Hepatitis is an inflammatory condition of the liver which occurs commonly as a result of a viral infection. However, there are other possible causes of hepatitis. The liver being a vital organ tasked with processing nutrients, filtering the blood, and fighting infections among other roles, its damage affects its functions greatly.
Diagnosis of Hepatitis C
Hepatologists recommend screening for the HVC virus especially if one is at a high risk of exposure.
Tests for liver damage
- Magnetic resonance elastography (MRE): MRE combines magnetic resonance imaging technology with patterns formed by sound waves bouncing off the liver to create a visual map showing gradients of stiffness throughout the liver. Stiff liver tissue indicates the presence of scarring of the liver as a result of chronic hepatitis C.

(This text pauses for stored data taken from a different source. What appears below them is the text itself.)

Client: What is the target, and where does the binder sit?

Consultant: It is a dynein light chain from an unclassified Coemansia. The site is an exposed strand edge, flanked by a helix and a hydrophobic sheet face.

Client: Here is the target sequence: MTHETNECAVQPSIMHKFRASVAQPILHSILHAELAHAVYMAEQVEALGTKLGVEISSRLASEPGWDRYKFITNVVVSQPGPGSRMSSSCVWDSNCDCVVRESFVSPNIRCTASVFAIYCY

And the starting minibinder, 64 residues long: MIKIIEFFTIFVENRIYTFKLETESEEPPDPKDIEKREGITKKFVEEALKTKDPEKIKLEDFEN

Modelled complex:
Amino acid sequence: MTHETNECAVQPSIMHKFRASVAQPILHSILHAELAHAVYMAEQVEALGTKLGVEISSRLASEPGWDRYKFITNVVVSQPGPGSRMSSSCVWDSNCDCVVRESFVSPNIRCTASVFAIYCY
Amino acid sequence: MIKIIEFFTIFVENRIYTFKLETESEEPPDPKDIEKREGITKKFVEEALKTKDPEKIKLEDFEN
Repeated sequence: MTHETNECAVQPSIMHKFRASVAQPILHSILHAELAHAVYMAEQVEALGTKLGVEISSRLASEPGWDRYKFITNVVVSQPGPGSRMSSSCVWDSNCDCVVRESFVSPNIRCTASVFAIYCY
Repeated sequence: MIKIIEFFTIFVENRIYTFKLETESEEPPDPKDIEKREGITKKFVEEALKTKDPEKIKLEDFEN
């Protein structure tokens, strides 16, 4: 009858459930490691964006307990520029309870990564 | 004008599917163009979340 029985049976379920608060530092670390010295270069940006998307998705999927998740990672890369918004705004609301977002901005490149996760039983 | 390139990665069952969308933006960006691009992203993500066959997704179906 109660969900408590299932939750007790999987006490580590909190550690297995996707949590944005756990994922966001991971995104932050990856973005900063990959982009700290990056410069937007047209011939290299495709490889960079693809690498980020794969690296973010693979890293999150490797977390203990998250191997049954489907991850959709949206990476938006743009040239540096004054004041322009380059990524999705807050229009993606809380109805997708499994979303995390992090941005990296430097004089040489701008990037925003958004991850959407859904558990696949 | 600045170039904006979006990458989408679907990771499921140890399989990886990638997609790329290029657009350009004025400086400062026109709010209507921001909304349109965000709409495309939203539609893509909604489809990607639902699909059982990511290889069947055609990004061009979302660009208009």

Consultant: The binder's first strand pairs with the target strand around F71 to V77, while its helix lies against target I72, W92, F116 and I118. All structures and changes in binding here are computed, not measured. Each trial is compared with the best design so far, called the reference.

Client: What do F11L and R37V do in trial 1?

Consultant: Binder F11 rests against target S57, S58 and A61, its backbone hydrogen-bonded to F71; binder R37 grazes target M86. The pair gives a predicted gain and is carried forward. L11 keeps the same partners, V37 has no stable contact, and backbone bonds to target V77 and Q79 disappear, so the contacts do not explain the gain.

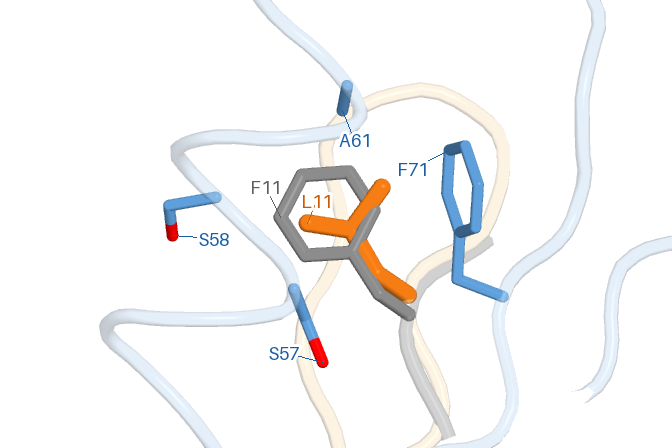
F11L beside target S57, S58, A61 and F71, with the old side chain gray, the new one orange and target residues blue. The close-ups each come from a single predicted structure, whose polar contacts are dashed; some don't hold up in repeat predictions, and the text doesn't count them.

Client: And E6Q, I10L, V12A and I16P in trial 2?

- Transient elastography: This is a type of ultrasound that transmits vibrations into the liver and measures the speed of their dispersal through liver tissue to estimate stiffness.
- Liver biopsy: A liver biopsy is a technique used for diagnosing abnormal liver conditions. It is an outpatient procedure that involves obtaining a piece of liver tissue for analysis. The obtained liver tissue allows your doctor to see if the liver is healthy or to better understand the extent of liver damage.

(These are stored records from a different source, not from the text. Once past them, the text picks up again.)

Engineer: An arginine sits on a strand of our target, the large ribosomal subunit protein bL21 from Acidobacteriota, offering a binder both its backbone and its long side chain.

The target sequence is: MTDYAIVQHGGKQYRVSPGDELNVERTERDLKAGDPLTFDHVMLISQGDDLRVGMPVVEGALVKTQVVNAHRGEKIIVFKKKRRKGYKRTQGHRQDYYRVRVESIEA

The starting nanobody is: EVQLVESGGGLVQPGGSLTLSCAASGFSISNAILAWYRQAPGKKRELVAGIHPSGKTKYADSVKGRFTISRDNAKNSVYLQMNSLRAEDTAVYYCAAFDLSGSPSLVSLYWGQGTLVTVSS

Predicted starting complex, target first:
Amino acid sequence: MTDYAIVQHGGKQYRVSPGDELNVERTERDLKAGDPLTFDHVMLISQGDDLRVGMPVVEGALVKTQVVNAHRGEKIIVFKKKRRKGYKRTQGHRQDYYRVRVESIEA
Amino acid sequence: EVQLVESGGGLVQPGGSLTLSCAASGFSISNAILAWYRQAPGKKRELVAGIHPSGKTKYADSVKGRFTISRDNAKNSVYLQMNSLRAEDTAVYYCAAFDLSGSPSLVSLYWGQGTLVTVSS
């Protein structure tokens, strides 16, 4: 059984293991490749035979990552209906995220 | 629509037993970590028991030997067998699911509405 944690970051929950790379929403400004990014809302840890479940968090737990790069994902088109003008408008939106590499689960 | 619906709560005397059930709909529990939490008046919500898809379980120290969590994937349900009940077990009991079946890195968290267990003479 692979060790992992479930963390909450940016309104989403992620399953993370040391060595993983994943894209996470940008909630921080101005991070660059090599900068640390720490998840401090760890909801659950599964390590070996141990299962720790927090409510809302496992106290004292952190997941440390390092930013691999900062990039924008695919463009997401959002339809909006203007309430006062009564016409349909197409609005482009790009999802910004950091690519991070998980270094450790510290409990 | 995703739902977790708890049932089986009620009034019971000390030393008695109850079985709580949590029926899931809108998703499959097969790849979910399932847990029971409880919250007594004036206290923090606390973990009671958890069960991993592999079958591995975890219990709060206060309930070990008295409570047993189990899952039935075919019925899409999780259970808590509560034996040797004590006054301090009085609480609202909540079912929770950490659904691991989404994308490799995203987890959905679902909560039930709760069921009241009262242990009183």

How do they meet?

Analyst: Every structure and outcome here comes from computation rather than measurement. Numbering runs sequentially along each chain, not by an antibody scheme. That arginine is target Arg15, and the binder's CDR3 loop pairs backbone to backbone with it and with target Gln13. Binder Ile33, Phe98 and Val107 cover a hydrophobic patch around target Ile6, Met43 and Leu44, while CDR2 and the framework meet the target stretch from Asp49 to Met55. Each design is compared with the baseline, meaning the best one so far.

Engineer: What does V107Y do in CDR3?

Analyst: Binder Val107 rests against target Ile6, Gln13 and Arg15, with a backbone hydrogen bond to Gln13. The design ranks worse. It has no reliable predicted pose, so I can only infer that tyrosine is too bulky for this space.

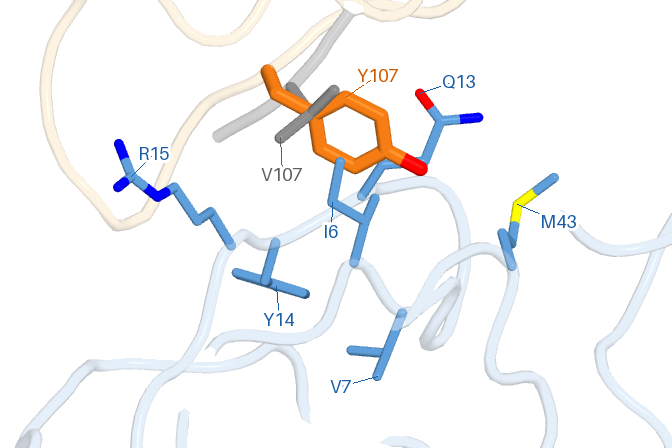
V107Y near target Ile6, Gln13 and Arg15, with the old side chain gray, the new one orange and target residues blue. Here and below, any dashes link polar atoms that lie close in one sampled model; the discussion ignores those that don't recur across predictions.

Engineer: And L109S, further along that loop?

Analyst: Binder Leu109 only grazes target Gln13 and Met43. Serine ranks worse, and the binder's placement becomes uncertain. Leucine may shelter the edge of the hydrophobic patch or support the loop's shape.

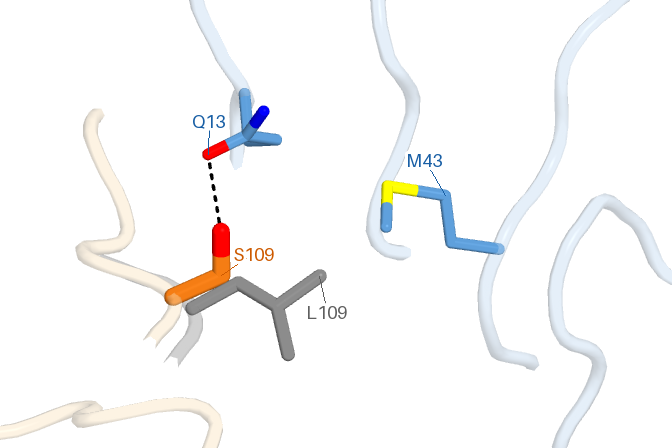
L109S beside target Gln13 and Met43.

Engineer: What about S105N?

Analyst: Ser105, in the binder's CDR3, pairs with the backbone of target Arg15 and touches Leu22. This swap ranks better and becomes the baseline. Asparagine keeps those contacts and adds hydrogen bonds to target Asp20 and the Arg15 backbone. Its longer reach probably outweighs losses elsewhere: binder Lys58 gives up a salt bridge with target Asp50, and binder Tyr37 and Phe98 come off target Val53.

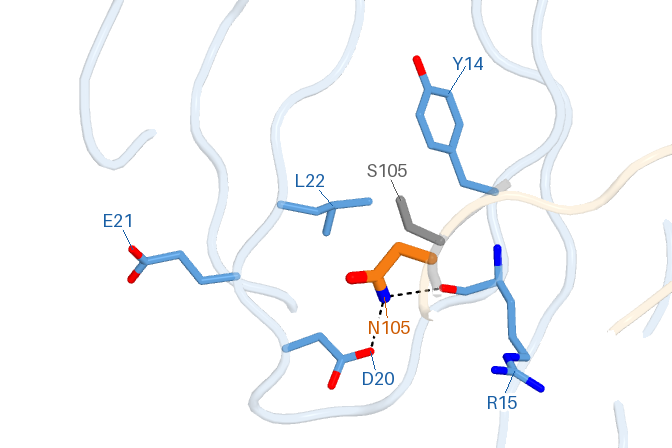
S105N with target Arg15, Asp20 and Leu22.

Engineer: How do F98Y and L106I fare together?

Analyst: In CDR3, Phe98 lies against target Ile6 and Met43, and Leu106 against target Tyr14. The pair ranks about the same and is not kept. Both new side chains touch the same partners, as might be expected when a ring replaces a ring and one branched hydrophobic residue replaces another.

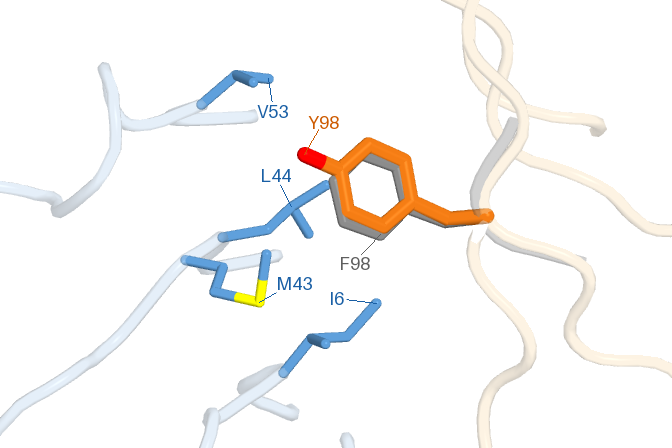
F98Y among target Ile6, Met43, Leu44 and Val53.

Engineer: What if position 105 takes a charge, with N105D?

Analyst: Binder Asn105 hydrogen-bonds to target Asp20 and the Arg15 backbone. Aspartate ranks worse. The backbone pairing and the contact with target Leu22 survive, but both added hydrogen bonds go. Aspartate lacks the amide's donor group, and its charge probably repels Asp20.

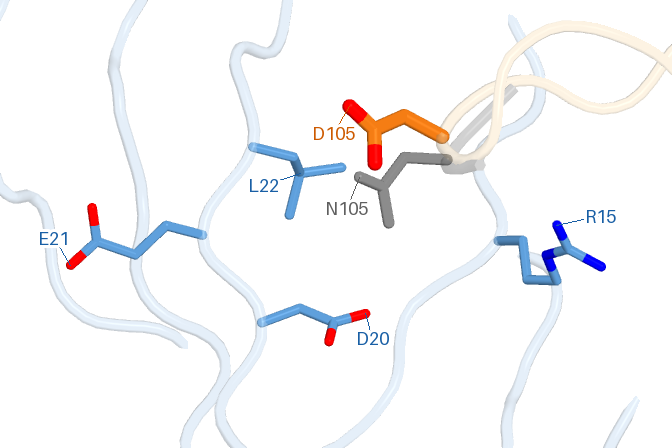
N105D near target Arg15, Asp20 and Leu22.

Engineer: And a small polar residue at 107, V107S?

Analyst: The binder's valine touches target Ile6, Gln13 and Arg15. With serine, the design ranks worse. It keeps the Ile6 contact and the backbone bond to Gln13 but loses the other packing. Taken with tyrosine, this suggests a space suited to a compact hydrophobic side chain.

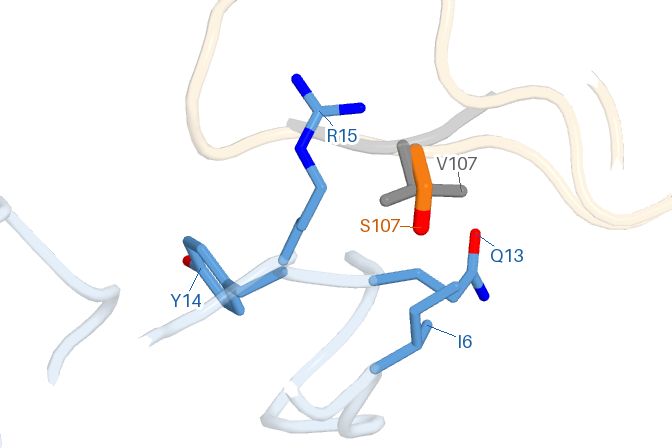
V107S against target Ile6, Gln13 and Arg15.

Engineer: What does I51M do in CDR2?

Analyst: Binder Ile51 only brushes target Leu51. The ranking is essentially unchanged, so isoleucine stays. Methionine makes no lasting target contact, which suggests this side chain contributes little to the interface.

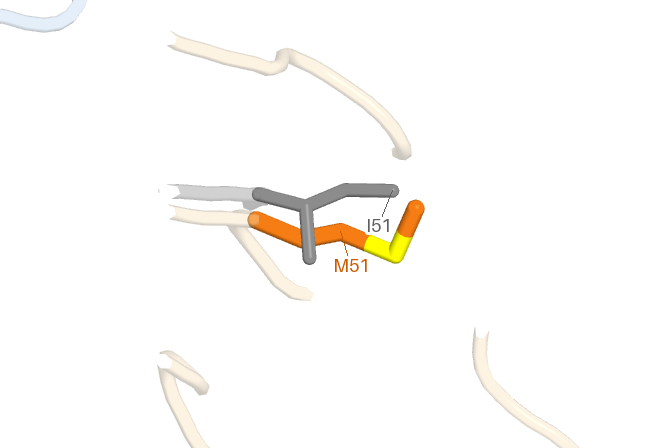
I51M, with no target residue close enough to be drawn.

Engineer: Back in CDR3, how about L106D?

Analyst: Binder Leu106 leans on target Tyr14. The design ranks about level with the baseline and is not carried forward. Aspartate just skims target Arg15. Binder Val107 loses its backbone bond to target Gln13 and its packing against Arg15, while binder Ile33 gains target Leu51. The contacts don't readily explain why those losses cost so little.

- Blood tests: This involves a series of blood tests that are done to indicate the extent of fibrosis in an individual’s liver.
Symptoms of Hepatitis C
- Abdominal pain
- Loss of appetite
- Weight loss
- Yellow skin
- Liver failure
- Swollen blood vessel
Causes of Hepatitis C
Since people contact the HCV virus through blood-to-blood contact with contaminated blood, the following risk factors can easily lead to hepatitis C:
- Receiving transfusions or organ transplants before blood screening
- Having exposure to a needle prick, which is the most common way of contracting hepatitis C in people who work in health care
- Being born to a mother who has hepatitis C
- Sharing items that could have contact with blood, like toothbrushes and razors
- Having unprotected sexual contact with an infected person
- Getting a tattoo from an unregulated provider
Treatment of Hepatitis C
Cases of chronic and acute hepatitis C can be treated using direct-acting antiviral medicines (DAAs). Most people tolerate the medications, but they present side effects which include headache and fatigue.
DAAs medication work by targeting specific steps in the HCV life cycle to disrupt the reproduction of viral cells.
The DAAs to treat hepatitis C include:
- Elbasvir/grazoprevir (Zepatier)
- Glecaprevir and pibrentasvir (Mavyret)
- Ledipasvir/sofosbuvir (Harvoni)
- Pegintterferon alfa-2a (pegasys)
- Sofosbuvir (Sovaldi)
The genotype of the virus determines the medication and duration of treatment. Genotype 1a is the most prevalent. Recurrence of hepatitis C is quite common, thus after a successful treatment, the patient is advised to take steps in preventing another infection.